Pour Jacques Daoust le chantier de l'économie est ouvert

Moins de 48 heures après avoir été nommé ministre, Jacques Daoust accordait des entrevues depuis son bureau de comté de la rue Wellington. Recruté pour ses connaissances dans le domaine des affaires, le nouveau député de Verdun fait parti du trio que Philippe Couillard a réuni pour redresser l’économie du Québec.

Jacques Daoust s’est vu confier le portefeuille de ministre de l’Économie, de l’Innovation et de l’Exportation, un mandat en trois volets, dont le titulaire est conscient de l’importance: on parle ici du soutien aux entreprises, de l’innovation pour augmenter la productivité et créer de nouveaux créneaux, et la stimulation des exportations en particulier pour les PME.

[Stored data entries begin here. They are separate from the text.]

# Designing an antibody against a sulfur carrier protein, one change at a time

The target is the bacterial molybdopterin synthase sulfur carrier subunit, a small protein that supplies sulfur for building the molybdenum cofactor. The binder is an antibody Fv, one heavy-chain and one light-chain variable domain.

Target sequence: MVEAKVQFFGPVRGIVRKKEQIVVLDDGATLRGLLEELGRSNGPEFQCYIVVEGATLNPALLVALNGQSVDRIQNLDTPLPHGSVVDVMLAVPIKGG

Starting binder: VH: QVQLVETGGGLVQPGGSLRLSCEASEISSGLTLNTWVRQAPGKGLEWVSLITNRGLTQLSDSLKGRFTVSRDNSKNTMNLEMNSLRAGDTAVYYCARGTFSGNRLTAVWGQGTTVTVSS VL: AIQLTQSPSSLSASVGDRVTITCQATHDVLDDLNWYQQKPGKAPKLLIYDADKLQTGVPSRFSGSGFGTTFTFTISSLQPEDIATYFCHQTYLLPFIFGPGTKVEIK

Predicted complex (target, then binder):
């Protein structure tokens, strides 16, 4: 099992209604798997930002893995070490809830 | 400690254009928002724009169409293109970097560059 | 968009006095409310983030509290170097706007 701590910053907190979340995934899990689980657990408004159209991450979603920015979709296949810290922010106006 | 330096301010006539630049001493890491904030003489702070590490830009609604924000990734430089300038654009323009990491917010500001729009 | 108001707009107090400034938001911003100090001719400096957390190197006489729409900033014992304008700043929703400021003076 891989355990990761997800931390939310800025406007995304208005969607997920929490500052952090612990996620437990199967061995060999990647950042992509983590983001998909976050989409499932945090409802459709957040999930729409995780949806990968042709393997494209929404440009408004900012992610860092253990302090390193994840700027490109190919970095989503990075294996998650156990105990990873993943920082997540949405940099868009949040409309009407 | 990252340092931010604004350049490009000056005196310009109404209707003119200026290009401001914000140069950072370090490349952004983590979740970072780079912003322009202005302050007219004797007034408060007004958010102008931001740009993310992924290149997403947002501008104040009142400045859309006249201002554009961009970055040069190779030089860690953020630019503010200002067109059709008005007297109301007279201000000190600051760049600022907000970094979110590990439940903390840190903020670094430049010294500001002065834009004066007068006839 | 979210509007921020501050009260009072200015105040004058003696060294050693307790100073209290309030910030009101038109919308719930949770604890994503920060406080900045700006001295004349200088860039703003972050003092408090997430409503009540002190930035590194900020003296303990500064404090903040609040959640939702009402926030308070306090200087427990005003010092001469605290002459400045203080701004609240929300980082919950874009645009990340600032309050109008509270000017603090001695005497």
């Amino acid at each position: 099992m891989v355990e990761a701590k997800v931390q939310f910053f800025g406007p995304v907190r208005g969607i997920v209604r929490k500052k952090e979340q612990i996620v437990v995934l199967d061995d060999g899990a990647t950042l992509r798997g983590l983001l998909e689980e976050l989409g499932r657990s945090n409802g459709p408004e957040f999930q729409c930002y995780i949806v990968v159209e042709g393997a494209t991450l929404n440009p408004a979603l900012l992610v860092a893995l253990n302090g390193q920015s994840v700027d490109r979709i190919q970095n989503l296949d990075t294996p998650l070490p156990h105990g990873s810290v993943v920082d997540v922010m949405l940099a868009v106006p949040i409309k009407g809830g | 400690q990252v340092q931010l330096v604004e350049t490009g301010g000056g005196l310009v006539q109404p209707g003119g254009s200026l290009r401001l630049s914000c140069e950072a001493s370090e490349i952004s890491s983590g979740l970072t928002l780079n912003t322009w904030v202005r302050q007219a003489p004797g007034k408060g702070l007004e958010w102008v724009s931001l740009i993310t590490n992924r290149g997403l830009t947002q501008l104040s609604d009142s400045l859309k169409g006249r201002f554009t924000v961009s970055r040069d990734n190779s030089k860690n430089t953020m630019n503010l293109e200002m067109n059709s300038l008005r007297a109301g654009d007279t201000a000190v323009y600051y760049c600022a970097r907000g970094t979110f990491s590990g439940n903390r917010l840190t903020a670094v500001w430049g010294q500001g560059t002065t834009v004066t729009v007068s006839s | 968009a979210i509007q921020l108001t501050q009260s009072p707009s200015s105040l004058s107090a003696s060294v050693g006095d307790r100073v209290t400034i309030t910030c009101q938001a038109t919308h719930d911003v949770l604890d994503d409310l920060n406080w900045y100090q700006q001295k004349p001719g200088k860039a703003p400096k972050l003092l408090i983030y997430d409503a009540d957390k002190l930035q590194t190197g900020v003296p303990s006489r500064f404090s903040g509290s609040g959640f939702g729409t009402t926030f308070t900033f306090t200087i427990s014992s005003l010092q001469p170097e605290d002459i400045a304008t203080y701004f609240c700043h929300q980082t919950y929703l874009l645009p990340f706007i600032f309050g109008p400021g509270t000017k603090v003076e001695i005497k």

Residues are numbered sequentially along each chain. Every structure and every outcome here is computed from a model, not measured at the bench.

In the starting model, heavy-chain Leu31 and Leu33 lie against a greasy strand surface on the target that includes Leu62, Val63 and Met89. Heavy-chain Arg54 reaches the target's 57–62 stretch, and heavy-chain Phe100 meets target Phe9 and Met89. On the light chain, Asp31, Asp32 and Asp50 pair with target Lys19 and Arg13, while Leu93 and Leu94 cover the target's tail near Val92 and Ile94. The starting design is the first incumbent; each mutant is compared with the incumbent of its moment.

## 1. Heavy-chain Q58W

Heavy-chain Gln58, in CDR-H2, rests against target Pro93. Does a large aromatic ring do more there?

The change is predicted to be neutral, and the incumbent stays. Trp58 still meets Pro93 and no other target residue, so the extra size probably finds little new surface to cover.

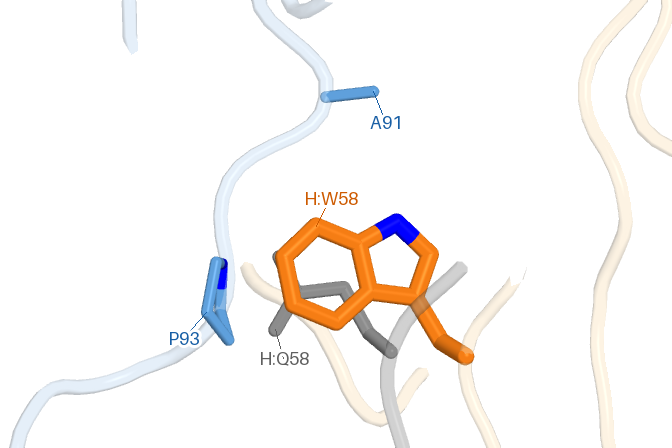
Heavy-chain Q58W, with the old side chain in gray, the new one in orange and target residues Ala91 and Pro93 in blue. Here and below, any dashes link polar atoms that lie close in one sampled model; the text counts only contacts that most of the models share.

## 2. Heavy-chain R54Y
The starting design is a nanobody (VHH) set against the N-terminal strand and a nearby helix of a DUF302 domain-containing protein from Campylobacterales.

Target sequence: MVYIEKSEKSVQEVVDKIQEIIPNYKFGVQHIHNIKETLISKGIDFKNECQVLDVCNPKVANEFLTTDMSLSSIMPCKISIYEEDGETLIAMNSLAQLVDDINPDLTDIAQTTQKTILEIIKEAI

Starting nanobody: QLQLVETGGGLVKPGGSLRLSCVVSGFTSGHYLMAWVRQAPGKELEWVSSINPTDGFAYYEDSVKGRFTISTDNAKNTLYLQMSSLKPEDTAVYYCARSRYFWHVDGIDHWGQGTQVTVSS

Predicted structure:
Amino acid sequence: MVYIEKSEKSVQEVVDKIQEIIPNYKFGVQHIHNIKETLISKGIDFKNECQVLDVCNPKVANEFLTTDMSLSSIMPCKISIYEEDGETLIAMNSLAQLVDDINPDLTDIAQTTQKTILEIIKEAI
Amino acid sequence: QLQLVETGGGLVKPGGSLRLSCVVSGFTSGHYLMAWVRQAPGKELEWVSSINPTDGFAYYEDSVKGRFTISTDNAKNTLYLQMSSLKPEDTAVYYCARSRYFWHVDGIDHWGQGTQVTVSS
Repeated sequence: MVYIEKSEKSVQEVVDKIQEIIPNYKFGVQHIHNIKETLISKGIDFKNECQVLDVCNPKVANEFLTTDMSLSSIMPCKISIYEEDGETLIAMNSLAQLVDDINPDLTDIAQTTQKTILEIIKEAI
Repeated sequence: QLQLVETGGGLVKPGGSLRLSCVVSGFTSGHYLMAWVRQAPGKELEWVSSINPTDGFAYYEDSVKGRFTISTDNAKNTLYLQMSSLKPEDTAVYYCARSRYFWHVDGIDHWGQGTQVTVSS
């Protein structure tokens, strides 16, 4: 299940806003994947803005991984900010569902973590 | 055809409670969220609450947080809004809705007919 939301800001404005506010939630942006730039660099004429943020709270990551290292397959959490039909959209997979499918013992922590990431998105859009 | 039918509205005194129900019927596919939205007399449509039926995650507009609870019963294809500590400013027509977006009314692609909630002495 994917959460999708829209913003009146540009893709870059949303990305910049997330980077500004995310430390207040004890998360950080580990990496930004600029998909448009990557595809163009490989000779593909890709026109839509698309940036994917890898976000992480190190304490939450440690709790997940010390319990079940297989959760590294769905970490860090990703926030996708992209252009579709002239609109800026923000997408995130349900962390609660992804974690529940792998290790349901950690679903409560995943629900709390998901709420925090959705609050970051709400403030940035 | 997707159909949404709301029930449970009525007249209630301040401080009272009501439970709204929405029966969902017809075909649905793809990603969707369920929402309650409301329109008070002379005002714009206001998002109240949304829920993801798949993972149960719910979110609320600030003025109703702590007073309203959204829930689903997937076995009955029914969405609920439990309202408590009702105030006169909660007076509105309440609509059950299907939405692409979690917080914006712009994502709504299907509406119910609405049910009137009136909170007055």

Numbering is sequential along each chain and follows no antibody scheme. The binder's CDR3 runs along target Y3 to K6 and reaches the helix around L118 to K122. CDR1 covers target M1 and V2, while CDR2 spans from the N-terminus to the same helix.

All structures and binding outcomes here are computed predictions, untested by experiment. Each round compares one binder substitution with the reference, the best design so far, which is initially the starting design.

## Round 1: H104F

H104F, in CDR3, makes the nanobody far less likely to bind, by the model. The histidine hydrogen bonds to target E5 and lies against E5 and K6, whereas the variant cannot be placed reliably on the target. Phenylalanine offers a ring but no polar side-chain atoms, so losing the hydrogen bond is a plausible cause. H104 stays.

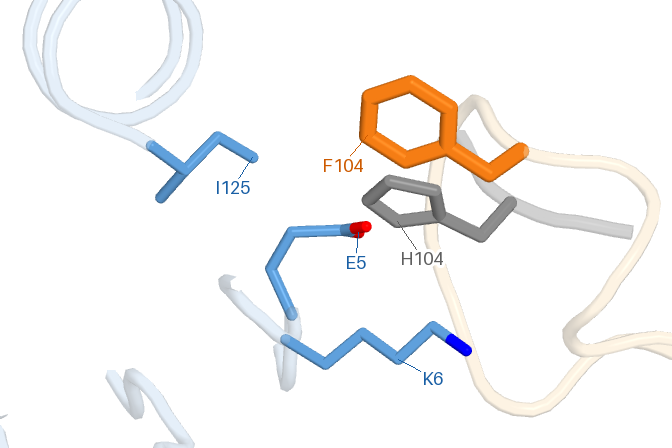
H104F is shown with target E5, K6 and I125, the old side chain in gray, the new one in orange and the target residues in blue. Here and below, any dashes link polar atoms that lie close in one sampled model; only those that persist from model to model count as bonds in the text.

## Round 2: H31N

La priorité du nouveau ministre demeure «la gestion plus rigoureuse de l’État et l’évaluation un à un des programmes gouvernementaux». Certains de ces programmes peu efficaces mais coûteux, seront abolis ou modifiés.

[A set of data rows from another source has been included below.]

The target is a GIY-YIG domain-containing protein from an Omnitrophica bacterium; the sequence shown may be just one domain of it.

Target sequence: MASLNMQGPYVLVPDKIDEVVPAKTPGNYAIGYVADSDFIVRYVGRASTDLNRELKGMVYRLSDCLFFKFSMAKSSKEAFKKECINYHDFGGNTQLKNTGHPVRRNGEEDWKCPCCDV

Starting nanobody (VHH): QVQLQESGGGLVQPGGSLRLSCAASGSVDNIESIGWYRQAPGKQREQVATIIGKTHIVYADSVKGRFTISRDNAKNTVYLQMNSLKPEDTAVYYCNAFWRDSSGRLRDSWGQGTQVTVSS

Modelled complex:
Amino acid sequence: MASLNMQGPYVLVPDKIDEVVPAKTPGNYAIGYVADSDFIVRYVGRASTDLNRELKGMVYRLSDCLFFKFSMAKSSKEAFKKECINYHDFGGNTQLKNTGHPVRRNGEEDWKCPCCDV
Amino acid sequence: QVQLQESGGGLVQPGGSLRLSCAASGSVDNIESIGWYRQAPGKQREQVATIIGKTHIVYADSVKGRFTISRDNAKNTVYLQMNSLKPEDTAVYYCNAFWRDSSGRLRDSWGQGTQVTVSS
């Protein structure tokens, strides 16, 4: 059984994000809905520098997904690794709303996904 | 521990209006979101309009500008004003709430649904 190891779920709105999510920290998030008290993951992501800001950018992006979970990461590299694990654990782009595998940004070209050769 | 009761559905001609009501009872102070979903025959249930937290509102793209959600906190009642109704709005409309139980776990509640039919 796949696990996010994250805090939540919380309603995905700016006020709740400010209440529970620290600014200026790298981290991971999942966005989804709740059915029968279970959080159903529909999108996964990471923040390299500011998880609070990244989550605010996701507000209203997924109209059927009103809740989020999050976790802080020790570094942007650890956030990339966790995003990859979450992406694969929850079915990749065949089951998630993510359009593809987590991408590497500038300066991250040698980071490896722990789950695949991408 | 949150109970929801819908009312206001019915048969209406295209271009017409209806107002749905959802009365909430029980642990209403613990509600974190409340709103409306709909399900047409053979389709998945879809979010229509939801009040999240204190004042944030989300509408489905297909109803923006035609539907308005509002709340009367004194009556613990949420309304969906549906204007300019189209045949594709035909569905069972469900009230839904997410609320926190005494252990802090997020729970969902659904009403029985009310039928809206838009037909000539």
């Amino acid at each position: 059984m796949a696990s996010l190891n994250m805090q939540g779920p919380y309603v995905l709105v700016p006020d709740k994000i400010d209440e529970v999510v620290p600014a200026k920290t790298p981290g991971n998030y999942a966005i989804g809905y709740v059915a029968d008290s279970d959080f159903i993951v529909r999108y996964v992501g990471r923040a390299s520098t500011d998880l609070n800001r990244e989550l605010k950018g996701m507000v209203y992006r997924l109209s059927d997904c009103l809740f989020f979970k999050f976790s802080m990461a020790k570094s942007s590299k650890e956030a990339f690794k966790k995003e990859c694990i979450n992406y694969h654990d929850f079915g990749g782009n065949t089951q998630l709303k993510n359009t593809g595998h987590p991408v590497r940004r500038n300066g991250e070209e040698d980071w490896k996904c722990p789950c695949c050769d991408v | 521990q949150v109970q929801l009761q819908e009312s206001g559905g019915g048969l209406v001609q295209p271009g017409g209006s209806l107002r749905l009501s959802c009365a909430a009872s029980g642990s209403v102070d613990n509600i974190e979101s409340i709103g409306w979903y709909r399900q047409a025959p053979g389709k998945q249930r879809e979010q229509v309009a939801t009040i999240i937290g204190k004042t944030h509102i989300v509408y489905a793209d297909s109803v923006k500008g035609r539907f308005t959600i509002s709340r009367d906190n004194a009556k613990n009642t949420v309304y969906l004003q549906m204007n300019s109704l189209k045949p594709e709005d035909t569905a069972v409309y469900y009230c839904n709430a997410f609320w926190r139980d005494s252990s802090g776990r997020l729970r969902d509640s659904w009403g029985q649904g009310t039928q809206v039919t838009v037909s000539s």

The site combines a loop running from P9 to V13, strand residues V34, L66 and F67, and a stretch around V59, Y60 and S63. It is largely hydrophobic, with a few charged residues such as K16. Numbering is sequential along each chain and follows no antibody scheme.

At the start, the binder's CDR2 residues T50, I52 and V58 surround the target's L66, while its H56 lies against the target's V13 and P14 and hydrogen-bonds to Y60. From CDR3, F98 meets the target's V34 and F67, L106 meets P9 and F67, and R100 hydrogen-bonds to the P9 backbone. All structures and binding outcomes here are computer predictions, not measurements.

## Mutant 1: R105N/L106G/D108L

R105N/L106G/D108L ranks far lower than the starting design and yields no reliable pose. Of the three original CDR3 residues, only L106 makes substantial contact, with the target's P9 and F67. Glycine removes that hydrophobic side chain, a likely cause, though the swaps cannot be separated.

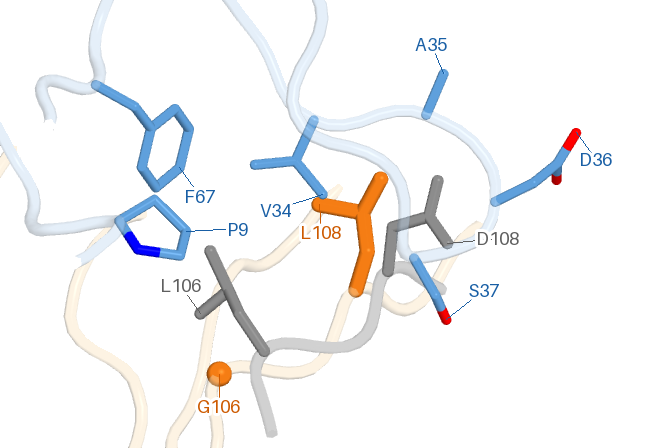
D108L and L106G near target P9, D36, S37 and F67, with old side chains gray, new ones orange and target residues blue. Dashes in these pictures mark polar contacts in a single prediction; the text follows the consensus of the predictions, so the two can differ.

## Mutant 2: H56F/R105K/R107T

Daoust ne veut pas blâmer le Parti Québécois, ses prédécesseurs pour la situation économique car à son avis, il faut tourner la page. Le député s’intéresse plutôt à l’avenir en privilégiant la vraie vocation de son ministère qui est de créer des stimuli économiques afin de créer de la richesse. À ce titre, Jacques Daoust se réjouit de l’adoption rapide du programme de crédits d’impôt à la rénovation qui aura un effet immédiat en incitant les petits propriétaires à investir.

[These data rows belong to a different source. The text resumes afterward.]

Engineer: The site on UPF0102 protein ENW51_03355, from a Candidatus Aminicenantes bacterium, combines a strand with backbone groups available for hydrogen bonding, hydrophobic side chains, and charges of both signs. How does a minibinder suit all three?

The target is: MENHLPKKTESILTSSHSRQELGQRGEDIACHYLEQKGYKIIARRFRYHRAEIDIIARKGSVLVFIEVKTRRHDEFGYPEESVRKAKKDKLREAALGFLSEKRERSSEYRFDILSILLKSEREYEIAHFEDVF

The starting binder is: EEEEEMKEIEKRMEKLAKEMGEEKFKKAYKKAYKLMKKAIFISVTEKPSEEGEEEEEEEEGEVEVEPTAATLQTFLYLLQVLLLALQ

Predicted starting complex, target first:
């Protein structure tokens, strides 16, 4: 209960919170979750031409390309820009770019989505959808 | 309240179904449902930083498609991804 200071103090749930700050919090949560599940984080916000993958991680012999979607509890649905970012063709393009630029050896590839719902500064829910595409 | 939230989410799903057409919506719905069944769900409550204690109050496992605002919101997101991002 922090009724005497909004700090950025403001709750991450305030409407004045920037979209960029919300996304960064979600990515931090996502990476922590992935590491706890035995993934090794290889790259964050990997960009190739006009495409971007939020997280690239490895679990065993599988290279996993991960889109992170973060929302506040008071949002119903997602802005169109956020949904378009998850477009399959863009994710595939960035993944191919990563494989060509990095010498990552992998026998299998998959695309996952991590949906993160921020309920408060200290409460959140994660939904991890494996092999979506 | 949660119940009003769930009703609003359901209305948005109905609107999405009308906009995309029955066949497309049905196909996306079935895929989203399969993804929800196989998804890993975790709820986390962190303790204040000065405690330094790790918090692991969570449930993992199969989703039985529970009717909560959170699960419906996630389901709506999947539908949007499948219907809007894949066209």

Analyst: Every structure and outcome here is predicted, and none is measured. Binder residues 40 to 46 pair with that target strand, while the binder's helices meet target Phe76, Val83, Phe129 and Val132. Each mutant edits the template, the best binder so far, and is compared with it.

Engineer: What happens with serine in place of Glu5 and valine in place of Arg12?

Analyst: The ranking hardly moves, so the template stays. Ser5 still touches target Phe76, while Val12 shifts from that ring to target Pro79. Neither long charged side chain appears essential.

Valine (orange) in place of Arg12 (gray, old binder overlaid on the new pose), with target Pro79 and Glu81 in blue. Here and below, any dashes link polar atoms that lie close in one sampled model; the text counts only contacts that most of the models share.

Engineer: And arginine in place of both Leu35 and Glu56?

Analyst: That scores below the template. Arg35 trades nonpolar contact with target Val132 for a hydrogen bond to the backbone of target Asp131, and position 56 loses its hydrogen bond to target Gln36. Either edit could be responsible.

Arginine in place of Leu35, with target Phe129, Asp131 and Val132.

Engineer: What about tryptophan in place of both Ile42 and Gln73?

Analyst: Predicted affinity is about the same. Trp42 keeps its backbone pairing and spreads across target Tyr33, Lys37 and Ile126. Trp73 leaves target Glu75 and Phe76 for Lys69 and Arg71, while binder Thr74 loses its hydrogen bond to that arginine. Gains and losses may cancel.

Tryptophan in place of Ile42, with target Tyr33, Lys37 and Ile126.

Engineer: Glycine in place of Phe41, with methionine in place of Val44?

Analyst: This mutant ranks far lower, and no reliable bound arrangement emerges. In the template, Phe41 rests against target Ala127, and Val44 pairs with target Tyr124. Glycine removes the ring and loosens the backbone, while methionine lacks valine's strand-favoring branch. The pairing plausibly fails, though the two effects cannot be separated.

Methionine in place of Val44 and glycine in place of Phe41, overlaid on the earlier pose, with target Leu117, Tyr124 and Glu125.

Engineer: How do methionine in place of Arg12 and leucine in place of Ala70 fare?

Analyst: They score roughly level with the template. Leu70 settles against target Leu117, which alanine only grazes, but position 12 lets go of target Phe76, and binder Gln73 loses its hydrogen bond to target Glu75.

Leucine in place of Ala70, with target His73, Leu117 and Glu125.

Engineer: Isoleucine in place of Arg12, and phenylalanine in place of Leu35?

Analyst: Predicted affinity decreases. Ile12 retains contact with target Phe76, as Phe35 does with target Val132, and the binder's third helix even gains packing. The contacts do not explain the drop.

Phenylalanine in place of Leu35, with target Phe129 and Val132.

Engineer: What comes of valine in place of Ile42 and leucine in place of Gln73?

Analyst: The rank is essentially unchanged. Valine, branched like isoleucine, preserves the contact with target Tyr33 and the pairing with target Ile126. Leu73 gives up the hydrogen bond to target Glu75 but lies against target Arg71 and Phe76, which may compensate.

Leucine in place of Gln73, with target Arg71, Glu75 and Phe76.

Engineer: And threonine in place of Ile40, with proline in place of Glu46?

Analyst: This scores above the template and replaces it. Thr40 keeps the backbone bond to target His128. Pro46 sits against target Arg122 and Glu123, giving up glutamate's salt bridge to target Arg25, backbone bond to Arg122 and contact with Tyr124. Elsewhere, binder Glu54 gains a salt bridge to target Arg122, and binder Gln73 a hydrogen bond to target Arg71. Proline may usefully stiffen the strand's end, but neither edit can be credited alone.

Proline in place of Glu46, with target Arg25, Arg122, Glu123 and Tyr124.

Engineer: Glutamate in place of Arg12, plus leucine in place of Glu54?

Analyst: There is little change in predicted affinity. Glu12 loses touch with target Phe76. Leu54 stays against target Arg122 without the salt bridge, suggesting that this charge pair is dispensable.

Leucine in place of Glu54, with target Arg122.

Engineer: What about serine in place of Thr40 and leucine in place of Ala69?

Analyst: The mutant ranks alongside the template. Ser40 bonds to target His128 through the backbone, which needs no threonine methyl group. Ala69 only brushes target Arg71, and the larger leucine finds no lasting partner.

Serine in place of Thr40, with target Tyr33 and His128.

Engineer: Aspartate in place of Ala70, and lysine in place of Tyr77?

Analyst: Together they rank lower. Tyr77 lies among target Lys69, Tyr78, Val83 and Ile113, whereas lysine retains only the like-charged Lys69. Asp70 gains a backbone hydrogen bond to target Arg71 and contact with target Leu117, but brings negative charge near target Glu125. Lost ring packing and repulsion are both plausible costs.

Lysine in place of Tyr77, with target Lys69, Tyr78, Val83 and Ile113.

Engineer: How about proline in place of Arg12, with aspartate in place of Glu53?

Avec un certain humour de banquier pince-sans-rire, Jacques Daoust précise que son confrère Leitao s’occupe des dépenses, Coiteux du respect des décisions et Daoust de la création de la richesse. L’homme ne cache pas que la chimie avec ses deux collègues a été presque instantanée dès lors qu’ils se sont rencontrés.

Banquier de profession, Jacques Daoust se dit un néophyte en politique. Il a été élu député pour la première fois le 7 avril et il a été nommé ministre dans les jours qui ont suivi son élection sans jamais s’être frotté à l’Opposition sur les banquettes de l’Assemblée nationale. Qu’importe, l’ancien président d’Investissement Québec affirme être fier de constater qu’une personne sur deux qu’il croise en déambulant sur la rue Wellington, a voté pour lui.

Député d’abord, ministre ensuite, Jacques Daoust entend respecter son engagement d’obtenir les subventions pour moderniser l’Hôpital de Verdun où le nouveau député de Verdun est né il y a 66 ans se plaît-il à répéter. «On va essayer de livrer», dit-il, conscient des besoins criants de l’établissement.